**What the task asks:**
The lines to extract run from the first line of the entries through the line that contains "Structure prediction before"; reproduce exactly those lines and no others.

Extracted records
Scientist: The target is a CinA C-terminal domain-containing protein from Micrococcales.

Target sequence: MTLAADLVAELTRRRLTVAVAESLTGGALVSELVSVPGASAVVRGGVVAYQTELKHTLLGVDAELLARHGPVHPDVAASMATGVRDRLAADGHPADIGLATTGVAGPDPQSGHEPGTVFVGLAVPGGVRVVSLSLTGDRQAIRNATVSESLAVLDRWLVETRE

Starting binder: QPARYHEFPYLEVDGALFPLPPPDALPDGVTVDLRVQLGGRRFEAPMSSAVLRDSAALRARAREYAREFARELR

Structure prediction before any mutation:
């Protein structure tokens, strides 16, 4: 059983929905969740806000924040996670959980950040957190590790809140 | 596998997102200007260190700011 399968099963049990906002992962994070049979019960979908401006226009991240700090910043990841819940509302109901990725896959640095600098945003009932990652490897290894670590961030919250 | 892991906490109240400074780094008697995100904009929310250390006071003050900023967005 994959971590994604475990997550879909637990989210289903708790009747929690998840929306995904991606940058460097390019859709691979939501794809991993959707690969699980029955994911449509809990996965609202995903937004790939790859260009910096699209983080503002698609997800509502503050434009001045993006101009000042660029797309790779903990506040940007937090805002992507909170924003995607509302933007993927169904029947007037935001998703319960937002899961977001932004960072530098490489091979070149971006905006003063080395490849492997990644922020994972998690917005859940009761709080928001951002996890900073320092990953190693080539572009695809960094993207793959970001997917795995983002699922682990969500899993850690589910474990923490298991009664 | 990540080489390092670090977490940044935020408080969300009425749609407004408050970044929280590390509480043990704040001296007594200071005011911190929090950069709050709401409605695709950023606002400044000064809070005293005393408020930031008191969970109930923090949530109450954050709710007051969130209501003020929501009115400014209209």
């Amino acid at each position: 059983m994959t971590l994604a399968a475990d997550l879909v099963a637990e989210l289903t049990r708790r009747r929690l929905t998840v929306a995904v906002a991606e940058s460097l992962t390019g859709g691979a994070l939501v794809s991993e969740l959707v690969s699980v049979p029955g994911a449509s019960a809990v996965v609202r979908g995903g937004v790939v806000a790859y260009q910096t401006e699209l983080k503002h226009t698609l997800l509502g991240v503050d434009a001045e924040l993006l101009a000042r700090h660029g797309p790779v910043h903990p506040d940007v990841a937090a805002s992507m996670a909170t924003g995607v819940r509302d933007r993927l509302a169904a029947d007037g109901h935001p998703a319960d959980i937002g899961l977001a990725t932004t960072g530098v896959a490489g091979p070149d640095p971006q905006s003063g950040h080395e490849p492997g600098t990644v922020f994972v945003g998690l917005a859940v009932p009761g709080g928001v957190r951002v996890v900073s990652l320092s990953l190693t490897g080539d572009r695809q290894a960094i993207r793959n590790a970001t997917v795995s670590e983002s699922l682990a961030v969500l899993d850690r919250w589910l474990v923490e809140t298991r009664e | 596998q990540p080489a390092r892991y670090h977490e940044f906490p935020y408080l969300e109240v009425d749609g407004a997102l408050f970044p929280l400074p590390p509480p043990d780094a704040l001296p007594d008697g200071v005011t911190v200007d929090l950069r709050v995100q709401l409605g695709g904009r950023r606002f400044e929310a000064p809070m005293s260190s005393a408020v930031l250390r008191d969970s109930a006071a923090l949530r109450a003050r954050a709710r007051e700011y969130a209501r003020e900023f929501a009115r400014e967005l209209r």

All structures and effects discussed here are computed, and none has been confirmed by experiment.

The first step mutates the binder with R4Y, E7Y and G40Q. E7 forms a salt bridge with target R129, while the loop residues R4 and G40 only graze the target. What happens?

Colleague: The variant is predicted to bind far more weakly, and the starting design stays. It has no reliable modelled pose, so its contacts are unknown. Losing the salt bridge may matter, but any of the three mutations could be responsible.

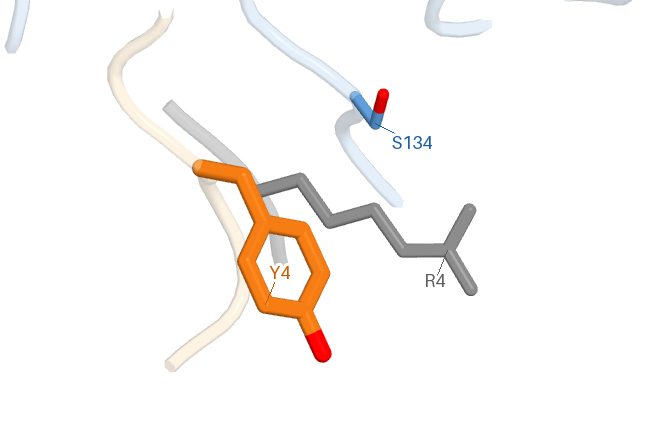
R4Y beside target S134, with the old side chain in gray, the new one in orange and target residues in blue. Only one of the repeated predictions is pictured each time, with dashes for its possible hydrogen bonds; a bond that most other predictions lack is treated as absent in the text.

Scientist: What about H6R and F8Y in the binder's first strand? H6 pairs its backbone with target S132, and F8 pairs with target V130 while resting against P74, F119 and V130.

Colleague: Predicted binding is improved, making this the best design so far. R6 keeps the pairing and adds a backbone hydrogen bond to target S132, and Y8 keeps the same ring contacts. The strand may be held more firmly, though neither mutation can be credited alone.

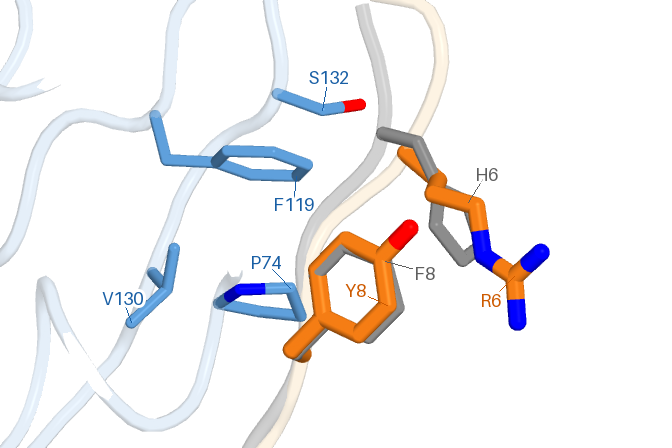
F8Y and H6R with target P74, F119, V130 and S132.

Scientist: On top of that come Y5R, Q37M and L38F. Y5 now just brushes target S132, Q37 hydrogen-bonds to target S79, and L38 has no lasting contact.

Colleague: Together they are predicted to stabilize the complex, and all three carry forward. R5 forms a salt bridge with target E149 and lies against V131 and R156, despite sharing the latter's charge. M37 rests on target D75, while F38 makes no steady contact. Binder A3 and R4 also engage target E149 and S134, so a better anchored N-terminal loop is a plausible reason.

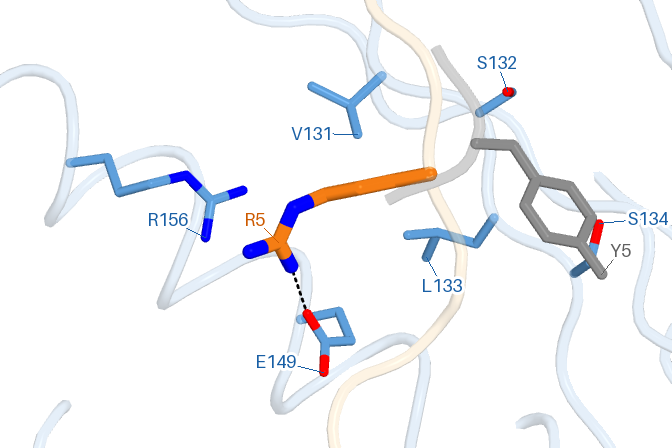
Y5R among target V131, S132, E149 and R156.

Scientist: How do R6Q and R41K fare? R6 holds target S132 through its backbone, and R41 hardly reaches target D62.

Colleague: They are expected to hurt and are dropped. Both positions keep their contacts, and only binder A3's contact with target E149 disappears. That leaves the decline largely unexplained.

**The completed task:**
Scientist: The target is a CinA C-terminal domain-containing protein from Micrococcales.

Target sequence: MTLAADLVAELTRRRLTVAVAESLTGGALVSELVSVPGASAVVRGGVVAYQTELKHTLLGVDAELLARHGPVHPDVAASMATGVRDRLAADGHPADIGLATTGVAGPDPQSGHEPGTVFVGLAVPGGVRVVSLSLTGDRQAIRNATVSESLAVLDRWLVETRE

Starting binder: QPARYHEFPYLEVDGALFPLPPPDALPDGVTVDLRVQLGGRRFEAPMSSAVLRDSAALRARAREYAREFARELR

Structure prediction before any mutation:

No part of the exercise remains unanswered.